═══ DATA FOR THIS TASK

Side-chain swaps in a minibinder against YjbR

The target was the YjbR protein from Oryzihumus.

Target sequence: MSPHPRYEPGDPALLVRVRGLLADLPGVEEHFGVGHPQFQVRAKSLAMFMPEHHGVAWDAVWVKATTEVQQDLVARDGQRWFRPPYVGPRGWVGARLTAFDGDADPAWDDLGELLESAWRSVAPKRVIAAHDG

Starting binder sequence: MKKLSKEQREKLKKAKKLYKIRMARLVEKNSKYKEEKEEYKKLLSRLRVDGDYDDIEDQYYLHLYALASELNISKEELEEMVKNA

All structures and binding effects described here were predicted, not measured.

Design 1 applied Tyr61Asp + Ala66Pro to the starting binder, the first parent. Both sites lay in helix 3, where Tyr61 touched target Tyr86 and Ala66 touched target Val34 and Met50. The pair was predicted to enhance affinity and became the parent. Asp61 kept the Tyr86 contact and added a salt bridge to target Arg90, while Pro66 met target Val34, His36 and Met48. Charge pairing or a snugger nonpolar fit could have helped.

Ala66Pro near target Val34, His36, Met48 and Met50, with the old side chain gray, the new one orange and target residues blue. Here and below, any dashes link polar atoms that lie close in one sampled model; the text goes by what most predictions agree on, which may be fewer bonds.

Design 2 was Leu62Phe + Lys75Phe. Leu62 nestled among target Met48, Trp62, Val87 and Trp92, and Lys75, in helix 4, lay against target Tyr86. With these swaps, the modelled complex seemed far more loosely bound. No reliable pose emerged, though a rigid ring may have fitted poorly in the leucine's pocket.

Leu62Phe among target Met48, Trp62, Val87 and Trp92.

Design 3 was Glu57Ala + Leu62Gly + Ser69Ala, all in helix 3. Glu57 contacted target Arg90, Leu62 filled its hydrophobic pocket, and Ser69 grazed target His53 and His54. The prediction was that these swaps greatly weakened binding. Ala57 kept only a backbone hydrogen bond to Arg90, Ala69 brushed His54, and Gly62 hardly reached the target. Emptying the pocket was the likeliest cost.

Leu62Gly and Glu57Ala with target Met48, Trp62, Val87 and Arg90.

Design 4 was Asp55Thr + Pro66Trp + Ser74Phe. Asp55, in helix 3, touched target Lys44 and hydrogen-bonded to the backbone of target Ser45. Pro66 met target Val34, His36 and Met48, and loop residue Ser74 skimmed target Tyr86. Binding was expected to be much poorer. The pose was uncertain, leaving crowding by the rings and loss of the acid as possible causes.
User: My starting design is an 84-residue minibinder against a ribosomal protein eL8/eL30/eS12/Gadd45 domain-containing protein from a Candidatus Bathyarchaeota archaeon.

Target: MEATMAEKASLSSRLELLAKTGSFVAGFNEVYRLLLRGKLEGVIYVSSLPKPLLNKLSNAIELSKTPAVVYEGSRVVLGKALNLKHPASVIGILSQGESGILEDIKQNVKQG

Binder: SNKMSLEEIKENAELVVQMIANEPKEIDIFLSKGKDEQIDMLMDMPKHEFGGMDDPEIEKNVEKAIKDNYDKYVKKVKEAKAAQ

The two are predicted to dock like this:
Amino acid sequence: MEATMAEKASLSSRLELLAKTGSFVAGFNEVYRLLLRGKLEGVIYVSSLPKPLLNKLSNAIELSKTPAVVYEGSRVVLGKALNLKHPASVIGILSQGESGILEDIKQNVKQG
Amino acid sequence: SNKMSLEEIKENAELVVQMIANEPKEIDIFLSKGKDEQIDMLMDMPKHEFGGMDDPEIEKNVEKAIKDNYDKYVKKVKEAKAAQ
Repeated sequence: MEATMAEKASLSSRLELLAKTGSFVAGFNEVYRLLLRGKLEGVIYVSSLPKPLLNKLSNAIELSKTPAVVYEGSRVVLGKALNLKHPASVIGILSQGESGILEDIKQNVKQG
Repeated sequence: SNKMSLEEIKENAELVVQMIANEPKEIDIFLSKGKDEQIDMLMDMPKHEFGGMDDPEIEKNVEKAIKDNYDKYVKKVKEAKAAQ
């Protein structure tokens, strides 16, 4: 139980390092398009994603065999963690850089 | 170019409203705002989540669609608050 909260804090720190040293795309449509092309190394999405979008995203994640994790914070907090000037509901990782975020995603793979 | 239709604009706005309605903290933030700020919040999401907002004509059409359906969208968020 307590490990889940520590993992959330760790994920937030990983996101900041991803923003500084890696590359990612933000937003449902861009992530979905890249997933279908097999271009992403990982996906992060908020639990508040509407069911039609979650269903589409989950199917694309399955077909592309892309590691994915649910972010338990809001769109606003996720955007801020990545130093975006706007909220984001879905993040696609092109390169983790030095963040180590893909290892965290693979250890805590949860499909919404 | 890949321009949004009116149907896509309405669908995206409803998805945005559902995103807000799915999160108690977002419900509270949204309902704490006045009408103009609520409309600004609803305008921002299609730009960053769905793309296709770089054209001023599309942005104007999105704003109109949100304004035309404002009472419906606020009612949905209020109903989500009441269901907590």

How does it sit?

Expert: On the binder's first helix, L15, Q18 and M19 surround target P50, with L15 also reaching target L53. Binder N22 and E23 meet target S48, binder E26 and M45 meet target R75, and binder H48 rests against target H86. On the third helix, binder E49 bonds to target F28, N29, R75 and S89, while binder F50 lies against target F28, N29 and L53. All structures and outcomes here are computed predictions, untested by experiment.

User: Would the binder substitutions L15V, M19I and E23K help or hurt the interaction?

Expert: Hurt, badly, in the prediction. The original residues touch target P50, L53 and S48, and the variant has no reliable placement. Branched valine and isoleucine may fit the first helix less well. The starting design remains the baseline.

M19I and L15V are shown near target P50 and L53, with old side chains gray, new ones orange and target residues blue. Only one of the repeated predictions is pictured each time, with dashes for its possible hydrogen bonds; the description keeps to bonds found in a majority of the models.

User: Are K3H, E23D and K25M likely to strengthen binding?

══════

TASK DETAILS: Please restate the records word for word. Go from the first line to the line with "Ala66Pro near target" and include both.

RESULT OF THE EXERCISE:
Side-chain swaps in a minibinder against YjbR

The target was the YjbR protein from Oryzihumus.

Target sequence: MSPHPRYEPGDPALLVRVRGLLADLPGVEEHFGVGHPQFQVRAKSLAMFMPEHHGVAWDAVWVKATTEVQQDLVARDGQRWFRPPYVGPRGWVGARLTAFDGDADPAWDDLGELLESAWRSVAPKRVIAAHDG

Starting binder sequence: MKKLSKEQREKLKKAKKLYKIRMARLVEKNSKYKEEKEEYKKLLSRLRVDGDYDDIEDQYYLHLYALASELNISKEELEEMVKNA

All structures and binding effects described here were predicted, not measured.

Design 1 applied Tyr61Asp + Ala66Pro to the starting binder, the first parent. Both sites lay in helix 3, where Tyr61 touched target Tyr86 and Ala66 touched target Val34 and Met50. The pair was predicted to enhance affinity and became the parent. Asp61 kept the Tyr86 contact and added a salt bridge to target Arg90, while Pro66 met target Val34, His36 and Met48. Charge pairing or a snugger nonpolar fit could have helped.

Ala66Pro near target Val34, His36, Met48 and Met50, with the old side chain gray, the new one orange and target residues blue. Here and below, any dashes link polar atoms that lie close in one sampled model; the text goes by what most predictions agree on, which may be fewer bonds.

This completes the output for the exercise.